Task details:
Begin the copy at the line containing "Problem: Two edits" in the data below and end it at the line containing "Problem: One more", keeping each line exact and leaving out pictures.

Stored items
....

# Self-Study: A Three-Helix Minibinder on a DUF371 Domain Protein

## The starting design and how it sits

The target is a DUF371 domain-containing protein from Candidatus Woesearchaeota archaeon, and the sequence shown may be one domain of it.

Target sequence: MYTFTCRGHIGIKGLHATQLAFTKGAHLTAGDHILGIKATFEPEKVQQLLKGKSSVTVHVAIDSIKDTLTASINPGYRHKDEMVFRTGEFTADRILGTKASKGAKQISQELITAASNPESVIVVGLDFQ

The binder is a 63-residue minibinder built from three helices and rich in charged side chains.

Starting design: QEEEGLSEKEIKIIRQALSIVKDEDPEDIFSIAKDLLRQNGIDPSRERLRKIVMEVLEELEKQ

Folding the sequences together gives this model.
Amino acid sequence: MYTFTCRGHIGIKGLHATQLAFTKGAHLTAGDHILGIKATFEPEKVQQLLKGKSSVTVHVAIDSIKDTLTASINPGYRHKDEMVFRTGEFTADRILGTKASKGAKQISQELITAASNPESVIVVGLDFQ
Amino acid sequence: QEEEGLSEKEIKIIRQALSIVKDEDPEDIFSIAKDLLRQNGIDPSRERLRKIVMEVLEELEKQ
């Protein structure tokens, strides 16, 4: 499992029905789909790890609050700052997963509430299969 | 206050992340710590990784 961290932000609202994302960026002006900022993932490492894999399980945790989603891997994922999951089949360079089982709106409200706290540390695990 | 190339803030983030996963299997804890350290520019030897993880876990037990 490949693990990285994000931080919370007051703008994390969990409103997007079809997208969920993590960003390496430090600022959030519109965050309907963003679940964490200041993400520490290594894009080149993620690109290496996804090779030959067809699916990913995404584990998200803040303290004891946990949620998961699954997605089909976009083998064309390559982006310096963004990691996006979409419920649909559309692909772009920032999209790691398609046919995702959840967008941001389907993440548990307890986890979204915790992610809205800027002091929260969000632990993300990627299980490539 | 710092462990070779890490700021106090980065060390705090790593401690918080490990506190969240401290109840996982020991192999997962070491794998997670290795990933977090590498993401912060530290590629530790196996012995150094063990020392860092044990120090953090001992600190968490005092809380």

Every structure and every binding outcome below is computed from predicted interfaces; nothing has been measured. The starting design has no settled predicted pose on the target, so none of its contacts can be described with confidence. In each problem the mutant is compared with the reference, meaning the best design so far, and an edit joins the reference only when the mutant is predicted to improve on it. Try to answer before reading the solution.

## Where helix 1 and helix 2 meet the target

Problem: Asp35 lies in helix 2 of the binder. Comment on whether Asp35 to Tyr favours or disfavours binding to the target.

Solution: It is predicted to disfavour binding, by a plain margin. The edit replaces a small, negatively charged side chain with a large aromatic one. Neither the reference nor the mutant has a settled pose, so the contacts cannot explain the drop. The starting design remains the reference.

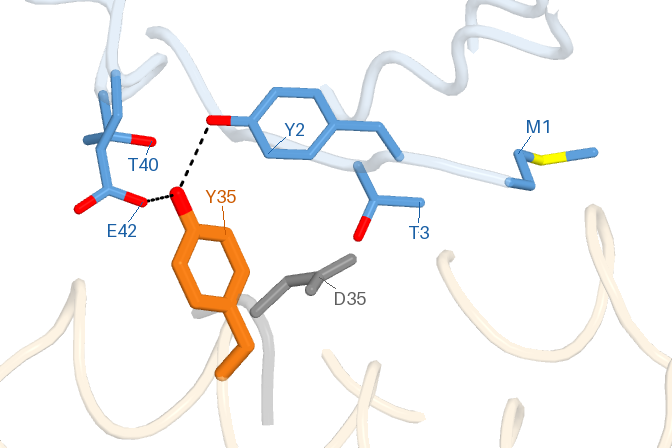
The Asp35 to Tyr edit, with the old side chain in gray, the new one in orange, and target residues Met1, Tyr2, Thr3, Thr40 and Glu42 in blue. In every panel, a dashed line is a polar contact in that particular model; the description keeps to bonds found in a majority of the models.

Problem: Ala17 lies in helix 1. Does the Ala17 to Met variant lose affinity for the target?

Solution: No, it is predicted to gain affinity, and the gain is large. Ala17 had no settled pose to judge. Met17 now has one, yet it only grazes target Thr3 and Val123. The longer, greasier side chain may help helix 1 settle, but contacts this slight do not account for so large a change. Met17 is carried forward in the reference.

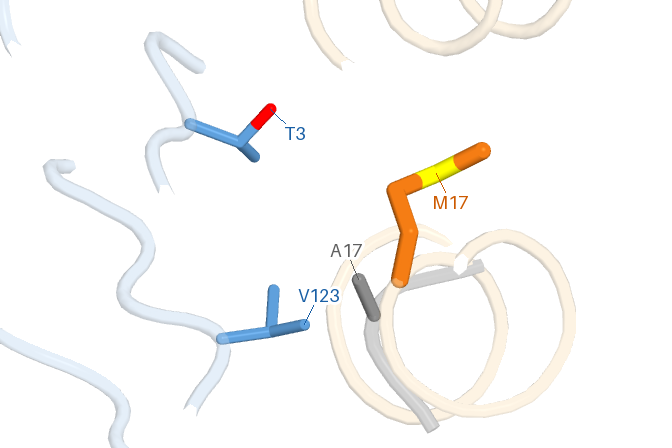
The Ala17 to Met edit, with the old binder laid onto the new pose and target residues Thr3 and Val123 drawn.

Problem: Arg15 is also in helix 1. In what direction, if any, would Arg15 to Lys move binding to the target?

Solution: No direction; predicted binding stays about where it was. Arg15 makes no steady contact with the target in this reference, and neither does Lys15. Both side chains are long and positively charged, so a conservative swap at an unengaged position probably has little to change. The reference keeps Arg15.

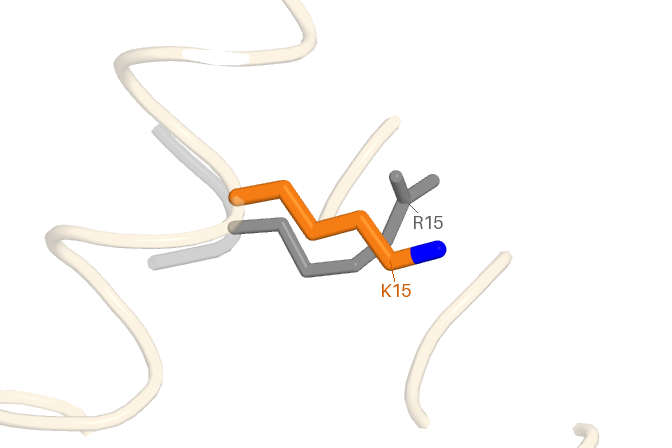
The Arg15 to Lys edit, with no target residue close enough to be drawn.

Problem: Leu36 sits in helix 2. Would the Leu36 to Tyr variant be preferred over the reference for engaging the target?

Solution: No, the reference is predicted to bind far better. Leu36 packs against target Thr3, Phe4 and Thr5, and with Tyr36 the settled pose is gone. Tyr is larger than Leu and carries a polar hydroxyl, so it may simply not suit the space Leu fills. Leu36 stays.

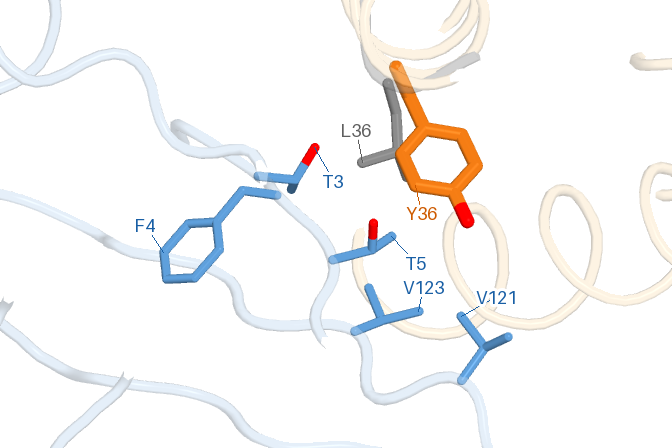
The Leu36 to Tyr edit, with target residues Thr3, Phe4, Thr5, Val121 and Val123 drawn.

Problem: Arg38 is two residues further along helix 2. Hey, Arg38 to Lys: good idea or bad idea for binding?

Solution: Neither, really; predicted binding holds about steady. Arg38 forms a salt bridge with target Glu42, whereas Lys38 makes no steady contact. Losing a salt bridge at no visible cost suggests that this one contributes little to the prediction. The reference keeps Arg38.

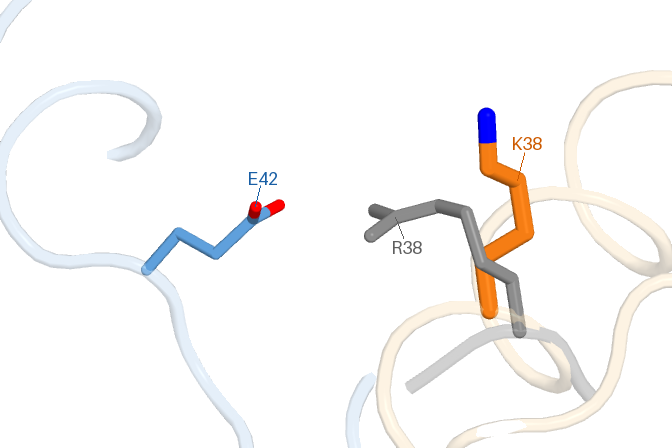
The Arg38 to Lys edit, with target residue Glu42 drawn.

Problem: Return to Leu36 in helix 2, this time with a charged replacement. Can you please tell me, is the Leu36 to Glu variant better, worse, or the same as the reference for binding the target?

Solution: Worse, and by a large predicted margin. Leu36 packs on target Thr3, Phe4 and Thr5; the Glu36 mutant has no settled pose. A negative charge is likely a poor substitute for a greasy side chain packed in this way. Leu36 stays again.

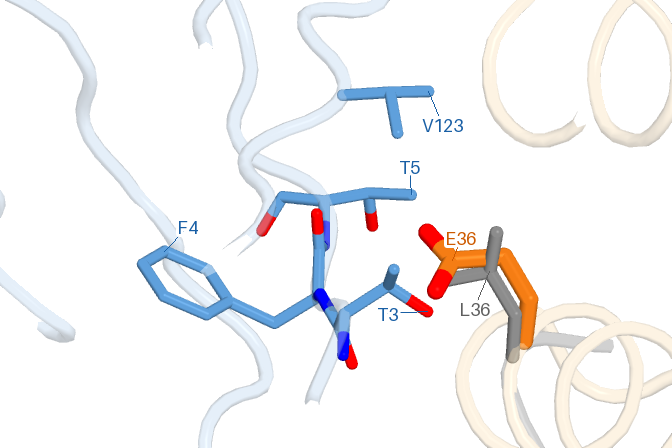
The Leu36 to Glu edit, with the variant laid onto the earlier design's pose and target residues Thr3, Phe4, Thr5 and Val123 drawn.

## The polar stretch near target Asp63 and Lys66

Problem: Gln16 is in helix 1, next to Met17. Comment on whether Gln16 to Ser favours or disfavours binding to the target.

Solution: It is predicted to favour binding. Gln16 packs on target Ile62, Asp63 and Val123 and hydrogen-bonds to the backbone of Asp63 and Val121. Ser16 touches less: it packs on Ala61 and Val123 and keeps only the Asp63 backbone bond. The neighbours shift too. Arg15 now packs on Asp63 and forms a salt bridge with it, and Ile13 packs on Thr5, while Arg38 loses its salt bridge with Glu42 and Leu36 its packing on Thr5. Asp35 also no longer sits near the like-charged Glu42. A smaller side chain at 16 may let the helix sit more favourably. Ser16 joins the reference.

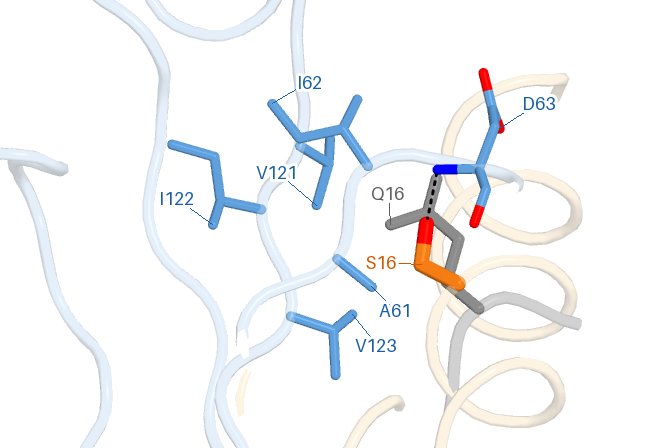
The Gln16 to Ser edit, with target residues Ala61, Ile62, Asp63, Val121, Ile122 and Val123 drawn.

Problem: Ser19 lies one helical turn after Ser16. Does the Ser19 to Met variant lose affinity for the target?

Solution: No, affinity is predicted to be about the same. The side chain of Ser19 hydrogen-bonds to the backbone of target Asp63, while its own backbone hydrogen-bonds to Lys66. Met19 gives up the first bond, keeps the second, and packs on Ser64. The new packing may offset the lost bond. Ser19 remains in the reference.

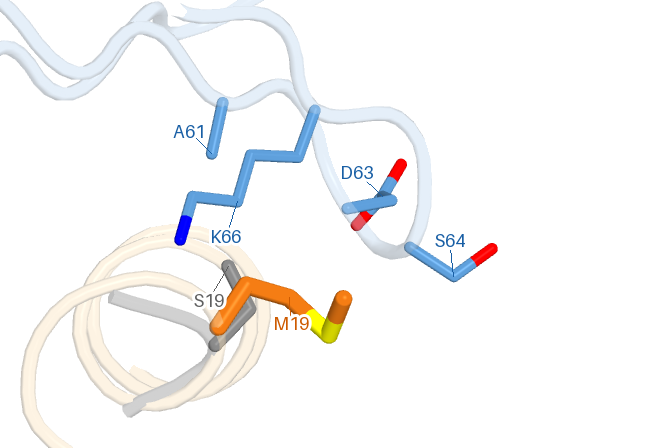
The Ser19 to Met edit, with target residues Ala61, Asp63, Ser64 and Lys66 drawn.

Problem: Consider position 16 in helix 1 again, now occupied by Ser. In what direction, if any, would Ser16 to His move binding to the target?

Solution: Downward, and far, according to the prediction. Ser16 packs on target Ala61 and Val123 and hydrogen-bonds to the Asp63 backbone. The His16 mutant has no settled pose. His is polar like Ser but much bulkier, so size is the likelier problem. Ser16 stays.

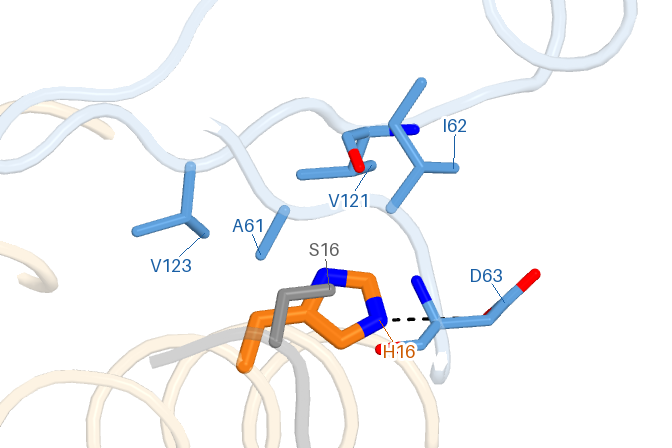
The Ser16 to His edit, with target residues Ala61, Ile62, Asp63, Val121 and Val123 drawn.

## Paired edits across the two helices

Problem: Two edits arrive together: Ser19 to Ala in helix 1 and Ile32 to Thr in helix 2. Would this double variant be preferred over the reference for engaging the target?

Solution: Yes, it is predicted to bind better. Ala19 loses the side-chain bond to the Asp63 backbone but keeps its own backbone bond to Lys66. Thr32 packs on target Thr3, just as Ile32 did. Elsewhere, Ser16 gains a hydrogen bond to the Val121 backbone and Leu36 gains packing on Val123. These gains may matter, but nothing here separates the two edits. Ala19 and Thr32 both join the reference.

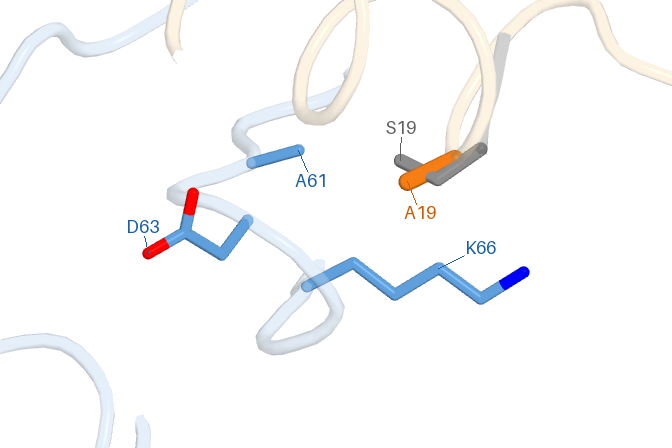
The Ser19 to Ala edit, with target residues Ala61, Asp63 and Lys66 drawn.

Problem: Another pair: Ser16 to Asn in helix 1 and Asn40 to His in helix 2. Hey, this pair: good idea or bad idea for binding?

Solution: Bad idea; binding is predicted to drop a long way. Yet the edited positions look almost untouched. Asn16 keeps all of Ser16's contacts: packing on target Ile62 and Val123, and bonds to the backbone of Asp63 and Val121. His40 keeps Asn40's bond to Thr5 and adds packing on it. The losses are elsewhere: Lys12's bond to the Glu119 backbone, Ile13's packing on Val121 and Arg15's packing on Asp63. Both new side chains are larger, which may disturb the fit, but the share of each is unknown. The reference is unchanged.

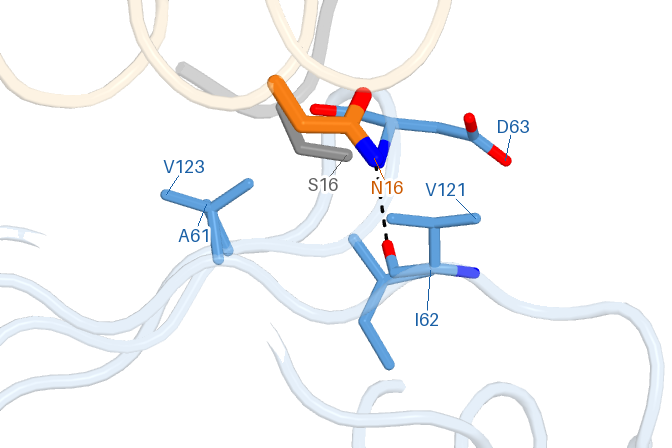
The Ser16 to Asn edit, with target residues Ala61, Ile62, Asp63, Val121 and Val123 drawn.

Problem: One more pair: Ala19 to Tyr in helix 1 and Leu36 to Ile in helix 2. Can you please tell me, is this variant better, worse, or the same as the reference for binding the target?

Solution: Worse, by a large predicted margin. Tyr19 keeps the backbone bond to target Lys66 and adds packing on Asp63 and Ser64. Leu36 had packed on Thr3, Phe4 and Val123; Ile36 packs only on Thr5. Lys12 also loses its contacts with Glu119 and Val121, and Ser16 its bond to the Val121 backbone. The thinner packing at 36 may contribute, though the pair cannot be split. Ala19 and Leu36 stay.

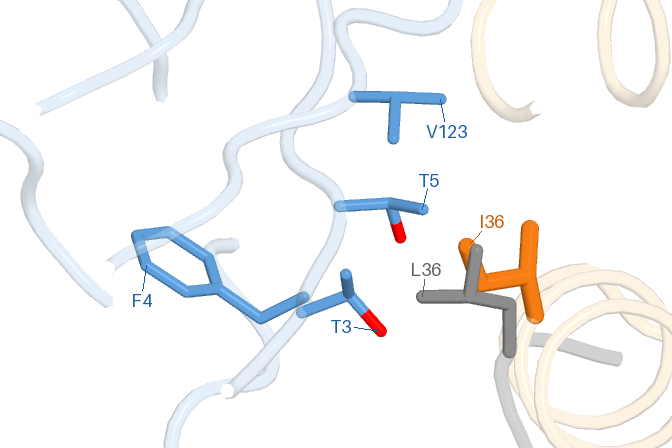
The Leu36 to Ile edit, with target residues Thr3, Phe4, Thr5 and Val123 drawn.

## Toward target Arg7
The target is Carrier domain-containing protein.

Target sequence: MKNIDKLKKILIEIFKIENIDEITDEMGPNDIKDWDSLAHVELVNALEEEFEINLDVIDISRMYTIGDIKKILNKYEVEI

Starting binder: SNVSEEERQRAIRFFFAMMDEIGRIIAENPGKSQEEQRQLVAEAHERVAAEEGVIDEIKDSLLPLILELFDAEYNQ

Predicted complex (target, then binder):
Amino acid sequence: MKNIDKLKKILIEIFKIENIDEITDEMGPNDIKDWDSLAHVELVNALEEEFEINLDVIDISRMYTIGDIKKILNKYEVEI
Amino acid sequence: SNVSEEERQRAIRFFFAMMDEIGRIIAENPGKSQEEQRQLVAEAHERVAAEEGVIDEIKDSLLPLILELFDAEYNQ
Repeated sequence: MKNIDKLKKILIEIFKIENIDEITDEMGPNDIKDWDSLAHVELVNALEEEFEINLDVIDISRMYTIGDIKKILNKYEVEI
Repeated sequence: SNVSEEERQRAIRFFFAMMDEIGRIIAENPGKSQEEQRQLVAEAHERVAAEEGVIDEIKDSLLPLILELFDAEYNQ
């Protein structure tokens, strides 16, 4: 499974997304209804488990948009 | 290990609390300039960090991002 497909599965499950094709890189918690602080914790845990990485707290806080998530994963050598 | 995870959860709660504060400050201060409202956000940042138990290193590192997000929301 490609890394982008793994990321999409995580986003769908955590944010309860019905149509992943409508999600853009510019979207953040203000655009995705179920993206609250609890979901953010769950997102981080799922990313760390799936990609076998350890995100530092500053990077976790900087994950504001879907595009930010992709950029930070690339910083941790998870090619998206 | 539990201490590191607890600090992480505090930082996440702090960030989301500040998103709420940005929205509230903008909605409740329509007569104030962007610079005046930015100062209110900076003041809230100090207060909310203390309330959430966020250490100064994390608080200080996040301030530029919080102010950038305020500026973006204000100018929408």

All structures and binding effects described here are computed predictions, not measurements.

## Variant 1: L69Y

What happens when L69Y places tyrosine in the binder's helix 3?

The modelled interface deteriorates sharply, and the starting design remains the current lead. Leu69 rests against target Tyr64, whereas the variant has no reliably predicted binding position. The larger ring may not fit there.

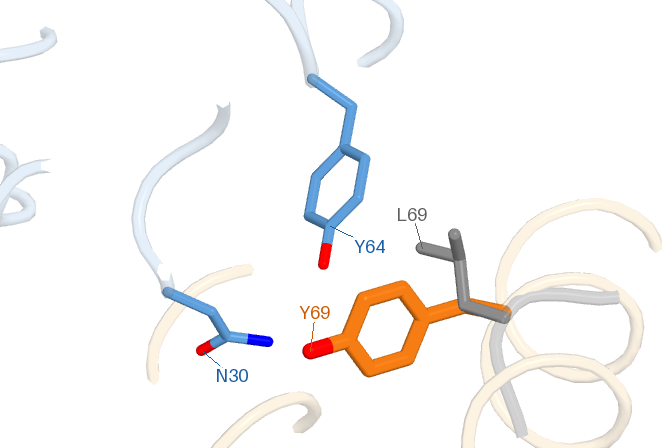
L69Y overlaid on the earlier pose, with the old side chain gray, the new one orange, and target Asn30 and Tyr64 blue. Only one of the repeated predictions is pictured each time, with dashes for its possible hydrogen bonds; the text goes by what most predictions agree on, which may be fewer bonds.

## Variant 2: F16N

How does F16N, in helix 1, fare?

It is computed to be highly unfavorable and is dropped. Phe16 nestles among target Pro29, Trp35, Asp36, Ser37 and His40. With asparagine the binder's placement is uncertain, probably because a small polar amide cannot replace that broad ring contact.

....

The completed task:
Problem: Two edits arrive together: Ser19 to Ala in helix 1 and Ile32 to Thr in helix 2. Would this double variant be preferred over the reference for engaging the target?

Solution: Yes, it is predicted to bind better. Ala19 loses the side-chain bond to the Asp63 backbone but keeps its own backbone bond to Lys66. Thr32 packs on target Thr3, just as Ile32 did. Elsewhere, Ser16 gains a hydrogen bond to the Val121 backbone and Leu36 gains packing on Val123. These gains may matter, but nothing here separates the two edits. Ala19 and Thr32 both join the reference.

The Ser19 to Ala edit, with target residues Ala61, Asp63 and Lys66 drawn.

Problem: Another pair: Ser16 to Asn in helix 1 and Asn40 to His in helix 2. Hey, this pair: good idea or bad idea for binding?

Solution: Bad idea; binding is predicted to drop a long way. Yet the edited positions look almost untouched. Asn16 keeps all of Ser16's contacts: packing on target Ile62 and Val123, and bonds to the backbone of Asp63 and Val121. His40 keeps Asn40's bond to Thr5 and adds packing on it. The losses are elsewhere: Lys12's bond to the Glu119 backbone, Ile13's packing on Val121 and Arg15's packing on Asp63. Both new side chains are larger, which may disturb the fit, but the share of each is unknown. The reference is unchanged.

The Ser16 to Asn edit, with target residues Ala61, Ile62, Asp63, Val121 and Val123 drawn.

Problem: One more pair: Ala19 to Tyr in helix 1 and Leu36 to Ile in helix 2. Can you please tell me, is this variant better, worse, or the same as the reference for binding the target?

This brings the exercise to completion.